One problem. ITunes was still refusing to recognize my music files.

"Fuck a duck!" I exclaimed.(and I actually did exclaim this, you can ask My Special Lady, I exclaim "Fuck a duck" quite a bit. I think it is just an alliterative swear, and not some sort of latent desire, but I would keep your waterfowl a safe distance, just in case.)

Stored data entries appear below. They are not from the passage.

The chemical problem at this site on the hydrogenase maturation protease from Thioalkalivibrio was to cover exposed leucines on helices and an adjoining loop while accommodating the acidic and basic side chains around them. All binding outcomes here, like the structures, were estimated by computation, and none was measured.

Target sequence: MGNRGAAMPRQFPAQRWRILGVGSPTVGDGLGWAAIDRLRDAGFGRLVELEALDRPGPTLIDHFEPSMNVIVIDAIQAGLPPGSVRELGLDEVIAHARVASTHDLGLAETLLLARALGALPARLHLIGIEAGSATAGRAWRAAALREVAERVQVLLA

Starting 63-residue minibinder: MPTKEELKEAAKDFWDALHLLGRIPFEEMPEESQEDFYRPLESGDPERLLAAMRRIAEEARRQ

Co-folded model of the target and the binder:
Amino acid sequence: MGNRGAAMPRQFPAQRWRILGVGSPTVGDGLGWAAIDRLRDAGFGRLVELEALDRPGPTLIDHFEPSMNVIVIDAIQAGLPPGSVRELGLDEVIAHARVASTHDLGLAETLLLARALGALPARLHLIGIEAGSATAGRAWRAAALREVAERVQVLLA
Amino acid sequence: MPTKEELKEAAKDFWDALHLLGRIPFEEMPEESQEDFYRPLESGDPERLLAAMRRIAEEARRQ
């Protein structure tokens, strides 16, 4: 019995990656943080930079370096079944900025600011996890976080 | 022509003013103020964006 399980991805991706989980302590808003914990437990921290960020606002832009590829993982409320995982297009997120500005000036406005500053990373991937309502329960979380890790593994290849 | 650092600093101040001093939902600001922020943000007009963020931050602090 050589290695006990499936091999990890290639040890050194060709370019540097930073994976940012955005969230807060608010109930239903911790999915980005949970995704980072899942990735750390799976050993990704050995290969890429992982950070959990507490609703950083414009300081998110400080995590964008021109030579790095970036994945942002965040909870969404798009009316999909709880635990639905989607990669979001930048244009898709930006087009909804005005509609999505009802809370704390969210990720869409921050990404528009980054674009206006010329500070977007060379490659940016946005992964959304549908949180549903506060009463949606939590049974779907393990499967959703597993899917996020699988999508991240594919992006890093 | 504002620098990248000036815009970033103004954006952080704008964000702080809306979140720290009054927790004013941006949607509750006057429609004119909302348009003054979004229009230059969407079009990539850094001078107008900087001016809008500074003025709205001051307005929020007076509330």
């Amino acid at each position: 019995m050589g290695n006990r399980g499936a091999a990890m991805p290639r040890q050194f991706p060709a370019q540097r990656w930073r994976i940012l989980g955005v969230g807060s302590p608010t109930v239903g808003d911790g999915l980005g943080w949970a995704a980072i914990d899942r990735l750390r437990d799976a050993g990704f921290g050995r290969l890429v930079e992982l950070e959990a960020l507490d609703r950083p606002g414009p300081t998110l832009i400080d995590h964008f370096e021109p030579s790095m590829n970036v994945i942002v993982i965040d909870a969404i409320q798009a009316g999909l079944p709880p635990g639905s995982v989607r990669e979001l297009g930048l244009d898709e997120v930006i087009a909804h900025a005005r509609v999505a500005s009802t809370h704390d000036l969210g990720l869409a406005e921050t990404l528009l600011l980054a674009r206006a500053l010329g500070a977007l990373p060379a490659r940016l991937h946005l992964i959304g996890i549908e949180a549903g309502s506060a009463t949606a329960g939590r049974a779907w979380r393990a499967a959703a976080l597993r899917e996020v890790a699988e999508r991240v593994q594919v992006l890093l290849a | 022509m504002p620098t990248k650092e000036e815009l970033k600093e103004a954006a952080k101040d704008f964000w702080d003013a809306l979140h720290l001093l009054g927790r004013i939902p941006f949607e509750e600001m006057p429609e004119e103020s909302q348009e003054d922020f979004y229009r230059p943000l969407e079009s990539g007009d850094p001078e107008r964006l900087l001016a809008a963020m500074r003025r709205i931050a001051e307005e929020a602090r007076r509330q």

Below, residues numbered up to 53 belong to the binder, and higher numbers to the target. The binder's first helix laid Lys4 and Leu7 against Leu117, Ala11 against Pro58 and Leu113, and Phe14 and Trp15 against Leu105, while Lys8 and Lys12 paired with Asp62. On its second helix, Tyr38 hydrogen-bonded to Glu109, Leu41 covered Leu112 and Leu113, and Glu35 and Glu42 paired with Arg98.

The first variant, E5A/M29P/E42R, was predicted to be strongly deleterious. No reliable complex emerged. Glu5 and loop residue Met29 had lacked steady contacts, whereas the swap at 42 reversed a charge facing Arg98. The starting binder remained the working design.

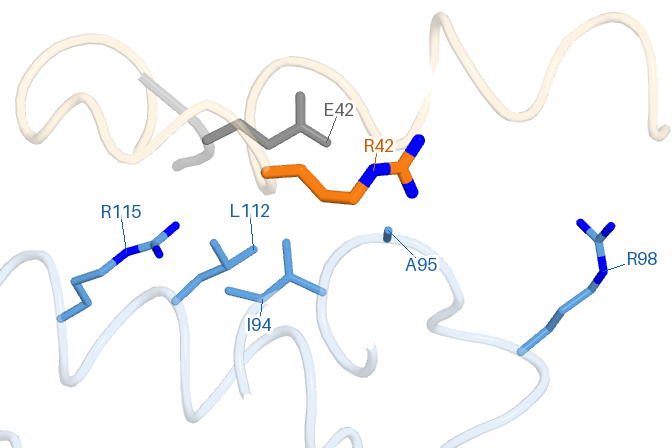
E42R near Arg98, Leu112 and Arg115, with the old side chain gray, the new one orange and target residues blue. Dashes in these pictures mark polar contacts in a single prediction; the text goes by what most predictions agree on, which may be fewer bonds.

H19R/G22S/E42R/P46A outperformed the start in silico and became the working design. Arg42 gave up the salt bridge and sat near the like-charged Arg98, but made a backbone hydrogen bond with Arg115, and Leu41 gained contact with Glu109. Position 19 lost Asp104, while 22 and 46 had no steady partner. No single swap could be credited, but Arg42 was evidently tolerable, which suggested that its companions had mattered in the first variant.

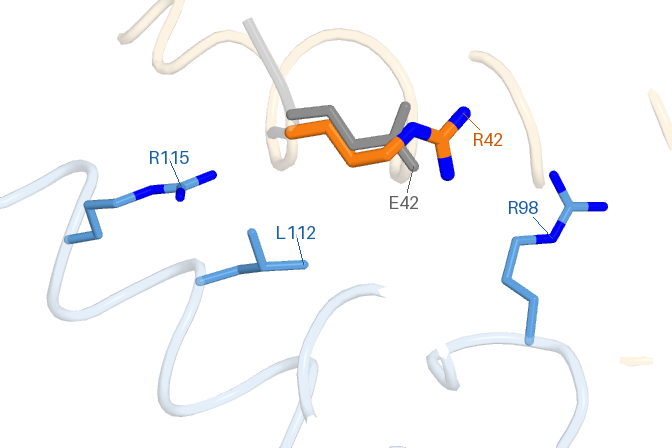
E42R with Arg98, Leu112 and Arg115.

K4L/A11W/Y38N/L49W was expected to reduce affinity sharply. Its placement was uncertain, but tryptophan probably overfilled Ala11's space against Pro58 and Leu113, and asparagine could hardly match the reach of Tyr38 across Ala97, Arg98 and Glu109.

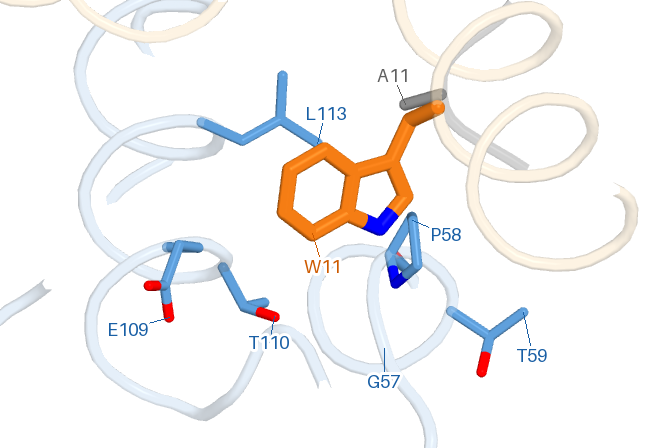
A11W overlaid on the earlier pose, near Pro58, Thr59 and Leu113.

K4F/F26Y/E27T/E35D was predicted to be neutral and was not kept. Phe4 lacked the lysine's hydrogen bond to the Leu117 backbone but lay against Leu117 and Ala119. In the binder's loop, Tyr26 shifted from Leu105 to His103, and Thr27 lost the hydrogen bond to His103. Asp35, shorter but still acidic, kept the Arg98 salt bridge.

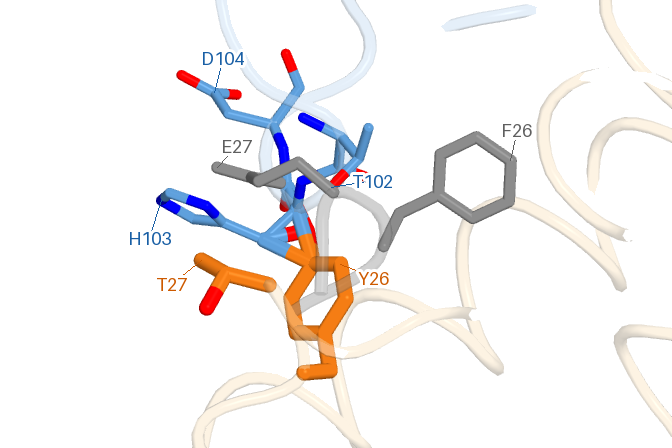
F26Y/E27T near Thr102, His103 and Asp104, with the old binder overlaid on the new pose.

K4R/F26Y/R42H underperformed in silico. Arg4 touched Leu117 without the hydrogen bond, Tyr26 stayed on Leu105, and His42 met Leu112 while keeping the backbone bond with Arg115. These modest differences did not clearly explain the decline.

The good news was that I did not lose any music files. And after several failed attempts(including one that created doubles of a large number of my music files), I have finally figured out a way to rebuild my ITunes database. Unfortunately, that includes deleting everything, and then re-adding it to ITunes. Fun! Fun ! Fun !!!


Want to play a game ?

6 comments:

Lauren Matson said...

*smug Mac user*

Paticus said...

Lauren-Blah blah blah

Lauren Matson said...

:P

I gave up after having to replace my hard drive in my laptop while I was in London TWICE, in addition to my iPod breaking (Apple product - so it's all fair!). I still remember having to buy a dodgy used external hard drive at a place called CEX (for reals) to store all my music/photos/media files just so I didn't lose all my music while my backup CDs where 4000 miles away, or eradicate a year's worth of photographic memories of my year there.

As lovely as the digital age is, it's way too ephemeral. Seems a bit pointless, all the ease and compactness of it, if you have to have three digital copies and at least one hard copy just to keep from losing everything when a bit of code goes awry. Lots harder to lose an actual album of photographs or a wall of CDs.

I'm a pretty hardcore downloader, but even I've decided that the best & safest way to have a digital music collection is as copies of the physical CDs you purchase/steal. I mean, iTunes doesn't even let you actually own or do what you like with the 0's and 1's you just spent 9.99 smackeroos on, but that's a whole different rant!

Paticus said...

Lauren- yeah, we have backups backing up the backup-then put that on two different sets of discs!!
I have stopped selling anything that I have, but i still buy things from ITunes, it's just waaaay too convenient for a lazy ass like me.
And I really like being able to buy single songs.

Anonymous said...

Really, something is wrong with the system when you burn a CD to digital and then back-up the digital to CD or DVD. I've sworn several times that my next purchase will be a MAC. But I had to use a MAC book for 2 weeks at work and yikes, I'm an old dog that just can't learn new tricks. Those two weeks sucked. I might still merge a mini-mac and a secretly obtained copy of XP the next time I need a new system. Or keep the old system for physical firewall and the new one for secure storage (i.e., download, clean, transfer). Once I'm done with online school and not on the freakin' computer and freakin' internet all the freakin' time.

Paticus said...

sh- yeah, as cool as MACs look and are supposed to work, I still love the PC. And cars made of metal. And vinyl records. Man, I'm old-where are my slippers.